Again? Didn’t we dance this dance the other night…
I thought we had an understanding, you and me. I would take better care of myself, exercise every day, get outside every day, limit caffeine, eat real food, drink water. Okay, I’m not perfect but I’m better than I was. Yes, yes, I had coffee today, which for the record, was gross and I only drank 1/3 of it. It was SUPPOSED to be steeped tea. What happens when you go to the drive-thru…you get SCREWED at the drive-thru…
I’m not drinking as much water as I should…but I’m drinking some.
So, how about your end of the bargain, eh?
If I do the aforementioned, you are supposed to blanket me with deep, restful sleep for at least 7 hours. I’ll even get up to use the bathroom if I can slip back into sleep. But not lately. Jackass.
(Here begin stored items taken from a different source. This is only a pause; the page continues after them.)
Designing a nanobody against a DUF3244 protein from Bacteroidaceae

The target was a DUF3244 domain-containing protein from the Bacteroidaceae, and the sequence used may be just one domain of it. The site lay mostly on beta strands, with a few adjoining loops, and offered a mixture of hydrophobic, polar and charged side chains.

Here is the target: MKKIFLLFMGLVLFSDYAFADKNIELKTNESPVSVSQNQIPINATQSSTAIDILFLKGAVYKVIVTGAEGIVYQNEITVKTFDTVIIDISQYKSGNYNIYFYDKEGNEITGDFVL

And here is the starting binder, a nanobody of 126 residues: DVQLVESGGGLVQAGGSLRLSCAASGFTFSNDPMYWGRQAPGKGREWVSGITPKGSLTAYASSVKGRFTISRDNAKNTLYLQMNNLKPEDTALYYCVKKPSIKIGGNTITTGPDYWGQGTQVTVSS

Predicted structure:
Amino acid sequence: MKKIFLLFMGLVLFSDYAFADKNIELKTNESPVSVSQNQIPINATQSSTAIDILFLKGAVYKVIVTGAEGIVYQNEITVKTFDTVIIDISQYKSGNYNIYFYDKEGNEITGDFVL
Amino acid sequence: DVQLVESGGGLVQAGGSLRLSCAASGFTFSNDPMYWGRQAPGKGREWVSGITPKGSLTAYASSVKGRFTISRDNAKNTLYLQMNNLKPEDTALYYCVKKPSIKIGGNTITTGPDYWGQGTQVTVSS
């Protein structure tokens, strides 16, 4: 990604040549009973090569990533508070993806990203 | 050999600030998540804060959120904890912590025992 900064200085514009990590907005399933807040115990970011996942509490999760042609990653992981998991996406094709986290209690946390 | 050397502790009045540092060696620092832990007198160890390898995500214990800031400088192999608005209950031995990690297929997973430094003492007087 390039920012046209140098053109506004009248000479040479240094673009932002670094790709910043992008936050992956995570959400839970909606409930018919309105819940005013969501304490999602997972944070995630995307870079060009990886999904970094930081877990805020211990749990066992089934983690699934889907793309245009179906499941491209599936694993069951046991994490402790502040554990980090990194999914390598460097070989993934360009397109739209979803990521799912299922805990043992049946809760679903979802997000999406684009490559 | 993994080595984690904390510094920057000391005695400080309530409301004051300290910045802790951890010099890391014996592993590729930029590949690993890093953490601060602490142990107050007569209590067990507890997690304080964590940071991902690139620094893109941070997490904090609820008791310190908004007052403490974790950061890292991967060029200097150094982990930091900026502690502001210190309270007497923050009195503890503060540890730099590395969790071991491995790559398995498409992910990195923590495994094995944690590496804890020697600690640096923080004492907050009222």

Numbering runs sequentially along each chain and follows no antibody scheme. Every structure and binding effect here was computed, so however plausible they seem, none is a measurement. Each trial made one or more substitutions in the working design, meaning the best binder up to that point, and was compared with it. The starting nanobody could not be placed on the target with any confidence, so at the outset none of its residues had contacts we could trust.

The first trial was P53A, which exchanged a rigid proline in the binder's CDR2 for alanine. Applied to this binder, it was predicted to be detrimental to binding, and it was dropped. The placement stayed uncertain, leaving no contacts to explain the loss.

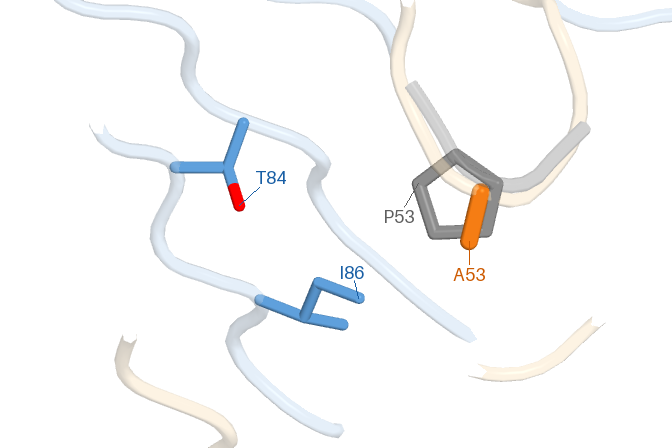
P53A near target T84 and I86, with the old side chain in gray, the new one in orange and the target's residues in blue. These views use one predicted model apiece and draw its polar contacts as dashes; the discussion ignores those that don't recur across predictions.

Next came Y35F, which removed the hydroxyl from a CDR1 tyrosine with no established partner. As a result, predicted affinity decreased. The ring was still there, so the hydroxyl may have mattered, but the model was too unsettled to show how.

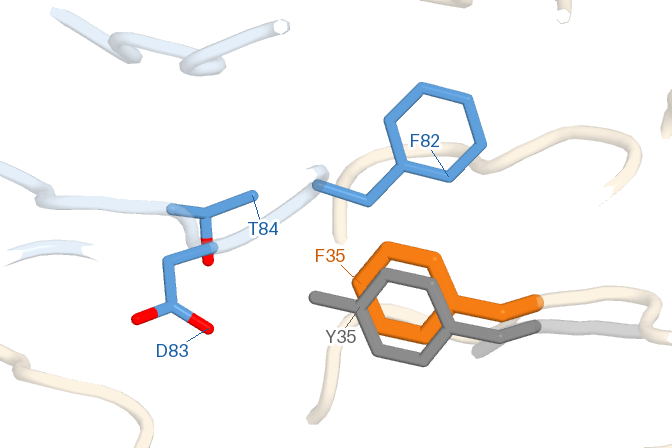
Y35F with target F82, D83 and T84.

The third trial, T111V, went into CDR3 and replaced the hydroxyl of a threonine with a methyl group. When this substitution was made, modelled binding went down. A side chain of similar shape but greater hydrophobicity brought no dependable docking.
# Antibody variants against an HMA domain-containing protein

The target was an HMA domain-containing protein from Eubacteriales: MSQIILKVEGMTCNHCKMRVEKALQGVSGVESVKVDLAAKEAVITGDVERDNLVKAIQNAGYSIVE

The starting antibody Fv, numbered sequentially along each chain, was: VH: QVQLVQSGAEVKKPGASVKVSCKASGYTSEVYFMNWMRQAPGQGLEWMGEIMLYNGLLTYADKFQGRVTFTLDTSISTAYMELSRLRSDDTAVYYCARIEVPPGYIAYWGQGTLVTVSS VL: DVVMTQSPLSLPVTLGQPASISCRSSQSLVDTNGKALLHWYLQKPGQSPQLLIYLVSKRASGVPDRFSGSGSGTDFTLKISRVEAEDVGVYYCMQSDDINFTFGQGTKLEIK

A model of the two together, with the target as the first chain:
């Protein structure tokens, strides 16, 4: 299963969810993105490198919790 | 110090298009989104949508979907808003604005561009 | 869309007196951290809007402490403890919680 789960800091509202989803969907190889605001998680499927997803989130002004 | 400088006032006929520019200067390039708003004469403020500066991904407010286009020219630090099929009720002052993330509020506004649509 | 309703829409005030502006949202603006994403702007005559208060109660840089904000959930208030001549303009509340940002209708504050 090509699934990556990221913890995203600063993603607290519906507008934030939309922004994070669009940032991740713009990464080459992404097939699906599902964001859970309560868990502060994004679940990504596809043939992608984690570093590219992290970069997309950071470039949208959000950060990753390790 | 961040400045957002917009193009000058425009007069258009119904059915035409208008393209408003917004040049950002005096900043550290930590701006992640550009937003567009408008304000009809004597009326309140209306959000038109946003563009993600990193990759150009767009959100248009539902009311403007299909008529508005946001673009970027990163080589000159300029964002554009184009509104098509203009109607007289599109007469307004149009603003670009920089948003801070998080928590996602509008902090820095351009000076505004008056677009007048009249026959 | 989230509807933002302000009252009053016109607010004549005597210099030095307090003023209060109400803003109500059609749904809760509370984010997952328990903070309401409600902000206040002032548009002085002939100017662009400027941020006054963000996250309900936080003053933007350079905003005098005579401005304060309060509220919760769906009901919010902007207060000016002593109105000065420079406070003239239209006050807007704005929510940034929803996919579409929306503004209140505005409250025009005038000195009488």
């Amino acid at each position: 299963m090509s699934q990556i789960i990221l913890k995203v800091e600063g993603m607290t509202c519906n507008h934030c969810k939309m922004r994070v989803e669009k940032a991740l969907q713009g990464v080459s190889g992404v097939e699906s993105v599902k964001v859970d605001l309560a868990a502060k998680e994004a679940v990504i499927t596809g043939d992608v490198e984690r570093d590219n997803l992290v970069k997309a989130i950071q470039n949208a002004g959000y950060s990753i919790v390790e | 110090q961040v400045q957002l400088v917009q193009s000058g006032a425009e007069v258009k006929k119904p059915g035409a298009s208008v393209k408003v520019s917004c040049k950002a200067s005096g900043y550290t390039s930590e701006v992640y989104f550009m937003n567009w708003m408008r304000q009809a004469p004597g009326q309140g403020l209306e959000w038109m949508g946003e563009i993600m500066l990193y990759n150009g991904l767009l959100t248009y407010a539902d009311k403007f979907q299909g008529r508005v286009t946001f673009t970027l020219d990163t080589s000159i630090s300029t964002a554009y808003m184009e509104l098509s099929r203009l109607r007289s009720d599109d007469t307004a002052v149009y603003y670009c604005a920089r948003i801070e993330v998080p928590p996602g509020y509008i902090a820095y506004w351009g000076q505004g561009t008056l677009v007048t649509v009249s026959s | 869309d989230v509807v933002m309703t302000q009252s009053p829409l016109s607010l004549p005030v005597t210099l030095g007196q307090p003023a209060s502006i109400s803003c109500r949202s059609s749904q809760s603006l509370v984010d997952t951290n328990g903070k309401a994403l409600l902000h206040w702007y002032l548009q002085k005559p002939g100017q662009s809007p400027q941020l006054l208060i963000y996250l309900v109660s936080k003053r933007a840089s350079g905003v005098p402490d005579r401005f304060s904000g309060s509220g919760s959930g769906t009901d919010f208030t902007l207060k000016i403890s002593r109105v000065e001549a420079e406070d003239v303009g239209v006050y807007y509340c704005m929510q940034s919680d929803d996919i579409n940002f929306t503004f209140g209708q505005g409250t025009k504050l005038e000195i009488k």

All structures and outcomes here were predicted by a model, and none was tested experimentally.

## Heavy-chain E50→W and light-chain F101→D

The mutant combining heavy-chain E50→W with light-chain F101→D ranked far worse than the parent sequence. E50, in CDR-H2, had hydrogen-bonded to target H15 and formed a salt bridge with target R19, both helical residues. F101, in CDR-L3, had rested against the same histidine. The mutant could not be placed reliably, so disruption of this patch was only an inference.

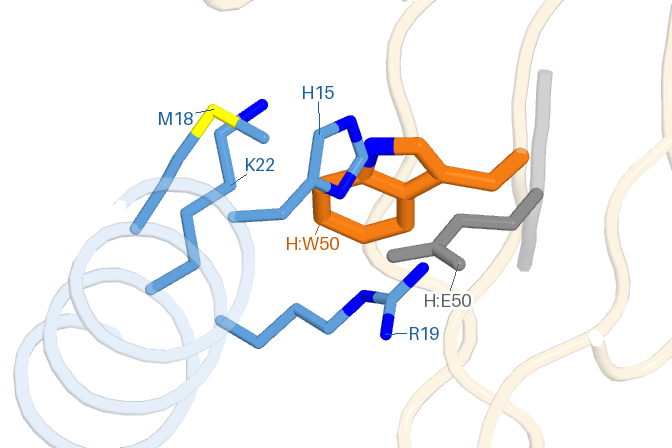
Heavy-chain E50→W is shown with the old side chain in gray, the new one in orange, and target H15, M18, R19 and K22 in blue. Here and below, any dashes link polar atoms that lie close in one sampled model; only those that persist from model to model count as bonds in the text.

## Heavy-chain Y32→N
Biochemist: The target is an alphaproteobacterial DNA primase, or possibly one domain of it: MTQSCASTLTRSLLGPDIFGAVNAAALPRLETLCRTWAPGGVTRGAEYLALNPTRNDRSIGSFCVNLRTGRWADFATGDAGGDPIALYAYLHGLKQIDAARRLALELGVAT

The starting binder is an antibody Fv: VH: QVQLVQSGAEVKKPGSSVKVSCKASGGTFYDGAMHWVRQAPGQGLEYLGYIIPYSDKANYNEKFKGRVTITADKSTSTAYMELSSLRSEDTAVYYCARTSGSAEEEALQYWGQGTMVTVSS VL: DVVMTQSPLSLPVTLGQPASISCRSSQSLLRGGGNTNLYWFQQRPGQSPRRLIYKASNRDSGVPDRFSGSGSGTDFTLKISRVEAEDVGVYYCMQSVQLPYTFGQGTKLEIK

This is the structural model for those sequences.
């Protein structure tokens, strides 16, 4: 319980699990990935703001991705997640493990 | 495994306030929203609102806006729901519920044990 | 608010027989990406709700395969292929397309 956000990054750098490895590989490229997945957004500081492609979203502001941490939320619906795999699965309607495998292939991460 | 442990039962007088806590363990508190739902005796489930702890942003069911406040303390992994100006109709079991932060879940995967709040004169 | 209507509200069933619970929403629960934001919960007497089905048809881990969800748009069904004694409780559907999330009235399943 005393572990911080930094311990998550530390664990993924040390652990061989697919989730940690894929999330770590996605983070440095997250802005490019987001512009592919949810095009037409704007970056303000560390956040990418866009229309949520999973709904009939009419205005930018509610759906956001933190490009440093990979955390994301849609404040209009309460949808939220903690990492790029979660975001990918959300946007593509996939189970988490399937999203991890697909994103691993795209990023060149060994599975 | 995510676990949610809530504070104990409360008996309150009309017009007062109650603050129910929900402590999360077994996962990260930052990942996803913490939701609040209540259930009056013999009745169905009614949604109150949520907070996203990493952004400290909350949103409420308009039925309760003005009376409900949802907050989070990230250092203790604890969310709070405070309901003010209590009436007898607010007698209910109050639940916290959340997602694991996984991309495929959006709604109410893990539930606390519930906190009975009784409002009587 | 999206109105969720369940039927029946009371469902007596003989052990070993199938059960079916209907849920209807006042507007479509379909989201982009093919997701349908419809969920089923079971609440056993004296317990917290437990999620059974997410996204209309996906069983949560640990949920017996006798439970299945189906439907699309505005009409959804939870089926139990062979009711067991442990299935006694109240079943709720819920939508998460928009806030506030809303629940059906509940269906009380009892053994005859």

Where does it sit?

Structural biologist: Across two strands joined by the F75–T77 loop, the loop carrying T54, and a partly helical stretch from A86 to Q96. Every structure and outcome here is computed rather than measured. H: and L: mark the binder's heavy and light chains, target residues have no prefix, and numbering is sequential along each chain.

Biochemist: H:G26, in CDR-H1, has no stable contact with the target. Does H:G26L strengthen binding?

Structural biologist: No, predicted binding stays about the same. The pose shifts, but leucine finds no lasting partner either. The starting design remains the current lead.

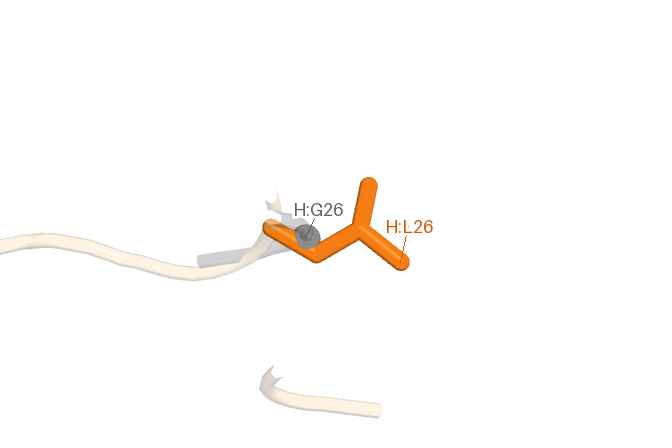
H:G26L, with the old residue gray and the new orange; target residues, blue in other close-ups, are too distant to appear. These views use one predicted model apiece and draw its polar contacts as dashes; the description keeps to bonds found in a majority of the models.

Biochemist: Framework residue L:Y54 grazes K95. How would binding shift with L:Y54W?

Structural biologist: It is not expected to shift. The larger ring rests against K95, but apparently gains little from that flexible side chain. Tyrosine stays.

I don’t understand the problem. Room is cool. Relatively dark. Bedding and pjs are clean. To Do list is made for tomorrow. Clothes are laid out. WHAT’S THE PROBLEM?
WHY can’t I shut off this brain of mine…no wonder it’s addled…can I get a dimmer switch installed?
ARGH!
Well, as I’m not getting answers from you, I think I’ll do some research…maybe about dimmer switches… I’ll read my daily meditation and once I get my shoulders to come down from around my ears, I’ll go upstairs and try this blasted sleep thing again.
The problem is, if Insomnia decides to stick around…what’s my recourse? Afternoon nap? Back to sleeping pills? Ick.
*sigh*
*whimper*
*growl*
*sigh*
Okay, insomnia. I’m not (that) angry anymore…can we call it a truce? At least until the next full moon?